Interesting piece at Machinist on Comcast’s underhanded attempts to shape network traffic by blocking certain kinds of customer-generated traffic without their knowledge. Accessing a given, non-copyrighted resource such as the King James Bible via BitTorrent from a Comcast-connected computer may fail, while accessing the same file from a non-Comcast host may work fine. What’s going on? Comcast is apparently running bots on its network that masquerade as P2P client machines, which send false “hang up” messages to both ends of a P2P communication. In other words, Comcast is not treating all network traffic equally – they’re controlling and managing the activities of their users however they see fit – and they’re doing it without letting their users know. This sums up the paradoxical position that providers like Comcast are in:
Providers … have an incentive to reduce peer-to-peer traffic on their networks. But they can’t do so openly because, remember, a lot of people only pay for services like Comcast in order to use peer-to-peer programs.

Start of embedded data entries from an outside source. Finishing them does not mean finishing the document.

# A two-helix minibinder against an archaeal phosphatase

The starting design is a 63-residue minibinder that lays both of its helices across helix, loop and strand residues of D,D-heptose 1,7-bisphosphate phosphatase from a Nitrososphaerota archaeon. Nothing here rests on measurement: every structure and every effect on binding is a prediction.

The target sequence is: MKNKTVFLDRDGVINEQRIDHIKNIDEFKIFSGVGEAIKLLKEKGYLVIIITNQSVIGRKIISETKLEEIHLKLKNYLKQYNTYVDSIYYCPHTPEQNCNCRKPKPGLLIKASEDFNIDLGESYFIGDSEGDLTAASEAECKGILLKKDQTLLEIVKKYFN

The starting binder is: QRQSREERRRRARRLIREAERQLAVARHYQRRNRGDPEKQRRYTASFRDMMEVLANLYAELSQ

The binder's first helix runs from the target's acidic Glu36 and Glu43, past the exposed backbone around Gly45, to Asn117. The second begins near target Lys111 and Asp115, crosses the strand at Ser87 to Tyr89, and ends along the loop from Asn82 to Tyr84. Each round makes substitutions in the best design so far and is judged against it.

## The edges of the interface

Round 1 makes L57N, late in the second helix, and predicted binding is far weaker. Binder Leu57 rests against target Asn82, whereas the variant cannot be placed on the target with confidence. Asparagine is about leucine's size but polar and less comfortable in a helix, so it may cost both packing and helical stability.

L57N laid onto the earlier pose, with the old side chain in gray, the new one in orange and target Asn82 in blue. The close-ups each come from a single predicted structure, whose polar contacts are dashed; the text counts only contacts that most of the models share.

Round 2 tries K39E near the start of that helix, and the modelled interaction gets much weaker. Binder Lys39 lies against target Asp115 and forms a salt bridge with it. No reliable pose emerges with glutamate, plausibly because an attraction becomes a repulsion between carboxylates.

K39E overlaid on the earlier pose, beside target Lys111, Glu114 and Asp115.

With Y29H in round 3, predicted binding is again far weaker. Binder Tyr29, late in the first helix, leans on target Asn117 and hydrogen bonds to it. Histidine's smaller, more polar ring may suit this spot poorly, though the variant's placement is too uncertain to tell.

If consumers ever needed a clear example of why we need net neutrality written into law, they need look no further. The free market isn’t going to shake this out – not when you’re dealing with things like cable companies and their virtual monopolies.
Music: Cibelle :: Train Station
anything inthe service contract that addresses this?
According to the article, apparently not – they’re silent on it.
BTW, just went through multi-visit hell with them, trying to get a multi-tuner digital cable card working in Series 3 Tivo. The technicians are so narrow-focused (I had to explain the concept of tuners to the tech – she almost left the house with a single tuner card installed and then tried to tell me that it would “work fine” even though the tivo had a big message on it saying “Warning: You’ll only get one channel at once this way…” Kee-rist.
Getting ahold of them has been a nightmare, no hand knows what the other is doing… And in the midst of it all they’re trying to convince us to go with Comcast phone service as well. Which is tempting for the price, but given their lameness at communicating, doesn’t exactly make me feel warm and fuzzy.